● **Data excerpts**:
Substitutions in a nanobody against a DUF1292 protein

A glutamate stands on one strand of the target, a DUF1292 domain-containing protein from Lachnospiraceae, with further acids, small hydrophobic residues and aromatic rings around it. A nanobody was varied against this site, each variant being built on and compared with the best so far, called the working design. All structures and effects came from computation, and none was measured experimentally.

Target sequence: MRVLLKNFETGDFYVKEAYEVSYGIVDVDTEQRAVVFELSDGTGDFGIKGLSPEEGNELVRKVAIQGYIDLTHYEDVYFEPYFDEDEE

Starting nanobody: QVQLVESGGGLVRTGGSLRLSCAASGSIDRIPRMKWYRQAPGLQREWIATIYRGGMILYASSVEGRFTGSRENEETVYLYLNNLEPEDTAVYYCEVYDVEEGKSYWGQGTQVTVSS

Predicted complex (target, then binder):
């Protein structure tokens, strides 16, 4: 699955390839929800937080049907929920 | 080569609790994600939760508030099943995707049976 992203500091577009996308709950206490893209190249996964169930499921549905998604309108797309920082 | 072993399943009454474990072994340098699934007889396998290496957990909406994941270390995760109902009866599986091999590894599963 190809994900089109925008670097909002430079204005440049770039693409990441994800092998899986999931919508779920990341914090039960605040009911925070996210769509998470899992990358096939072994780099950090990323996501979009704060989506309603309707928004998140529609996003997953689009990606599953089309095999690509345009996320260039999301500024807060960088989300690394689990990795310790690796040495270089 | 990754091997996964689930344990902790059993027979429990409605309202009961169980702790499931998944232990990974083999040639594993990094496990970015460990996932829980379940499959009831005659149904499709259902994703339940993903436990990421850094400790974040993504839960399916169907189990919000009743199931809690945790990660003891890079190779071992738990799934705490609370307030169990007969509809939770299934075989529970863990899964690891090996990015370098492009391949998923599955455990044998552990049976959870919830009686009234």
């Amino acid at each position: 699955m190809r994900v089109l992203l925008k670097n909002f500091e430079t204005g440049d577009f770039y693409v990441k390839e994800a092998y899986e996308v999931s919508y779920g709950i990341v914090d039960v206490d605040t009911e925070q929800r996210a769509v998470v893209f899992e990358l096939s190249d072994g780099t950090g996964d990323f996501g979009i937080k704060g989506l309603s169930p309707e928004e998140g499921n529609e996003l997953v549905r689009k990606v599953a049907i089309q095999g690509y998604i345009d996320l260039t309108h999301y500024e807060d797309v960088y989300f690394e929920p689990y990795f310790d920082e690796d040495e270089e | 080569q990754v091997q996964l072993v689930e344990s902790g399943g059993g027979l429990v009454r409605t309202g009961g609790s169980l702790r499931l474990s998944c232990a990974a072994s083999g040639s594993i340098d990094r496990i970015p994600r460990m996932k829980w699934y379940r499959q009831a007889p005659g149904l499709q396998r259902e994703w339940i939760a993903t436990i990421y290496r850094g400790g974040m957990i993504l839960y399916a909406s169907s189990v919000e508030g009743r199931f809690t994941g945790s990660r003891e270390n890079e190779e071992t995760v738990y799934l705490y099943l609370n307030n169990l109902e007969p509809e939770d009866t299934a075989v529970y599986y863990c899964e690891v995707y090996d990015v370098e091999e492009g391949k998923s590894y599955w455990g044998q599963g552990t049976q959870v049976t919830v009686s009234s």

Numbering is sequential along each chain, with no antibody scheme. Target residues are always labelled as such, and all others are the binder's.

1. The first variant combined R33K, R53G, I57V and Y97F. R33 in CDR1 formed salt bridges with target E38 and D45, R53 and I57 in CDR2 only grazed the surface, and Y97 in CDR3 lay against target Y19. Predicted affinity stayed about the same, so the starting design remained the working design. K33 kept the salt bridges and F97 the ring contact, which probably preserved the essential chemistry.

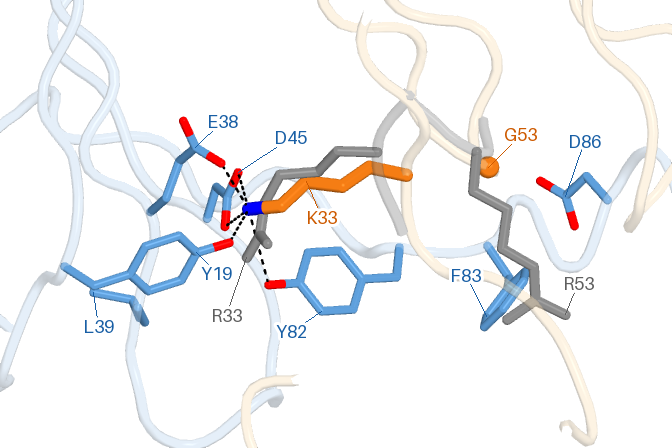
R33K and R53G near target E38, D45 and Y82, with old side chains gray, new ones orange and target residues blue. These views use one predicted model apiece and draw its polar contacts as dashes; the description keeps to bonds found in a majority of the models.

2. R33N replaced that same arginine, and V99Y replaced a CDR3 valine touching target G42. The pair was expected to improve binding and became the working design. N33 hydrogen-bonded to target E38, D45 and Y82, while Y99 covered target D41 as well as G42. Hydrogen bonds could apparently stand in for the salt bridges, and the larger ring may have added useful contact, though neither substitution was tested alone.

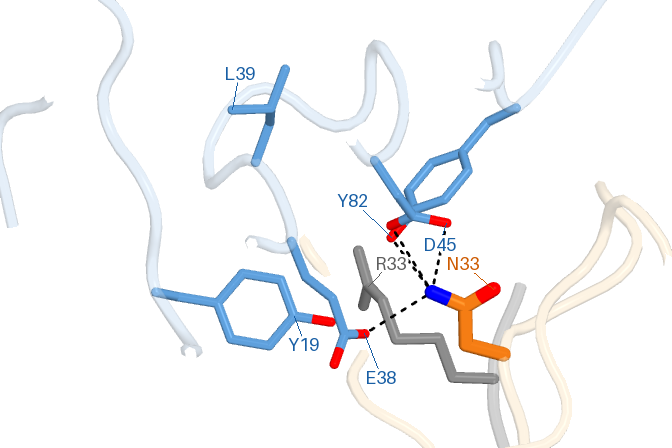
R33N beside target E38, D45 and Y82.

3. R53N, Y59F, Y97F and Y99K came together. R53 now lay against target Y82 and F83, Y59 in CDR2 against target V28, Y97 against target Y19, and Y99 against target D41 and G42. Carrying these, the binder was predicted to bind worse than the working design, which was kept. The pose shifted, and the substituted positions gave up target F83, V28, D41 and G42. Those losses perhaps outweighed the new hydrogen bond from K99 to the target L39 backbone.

● **Work to be completed**:
Restate, word for word and without additions, every line from the top of the listing above through the line that contains "Predicted complex (target, then".

● **Expected answer**:
Substitutions in a nanobody against a DUF1292 protein

A glutamate stands on one strand of the target, a DUF1292 domain-containing protein from Lachnospiraceae, with further acids, small hydrophobic residues and aromatic rings around it. A nanobody was varied against this site, each variant being built on and compared with the best so far, called the working design. All structures and effects came from computation, and none was measured experimentally.

Target sequence: MRVLLKNFETGDFYVKEAYEVSYGIVDVDTEQRAVVFELSDGTGDFGIKGLSPEEGNELVRKVAIQGYIDLTHYEDVYFEPYFDEDEE

Starting nanobody: QVQLVESGGGLVRTGGSLRLSCAASGSIDRIPRMKWYRQAPGLQREWIATIYRGGMILYASSVEGRFTGSRENEETVYLYLNNLEPEDTAVYYCEVYDVEEGKSYWGQGTQVTVSS

Predicted complex (target, then binder):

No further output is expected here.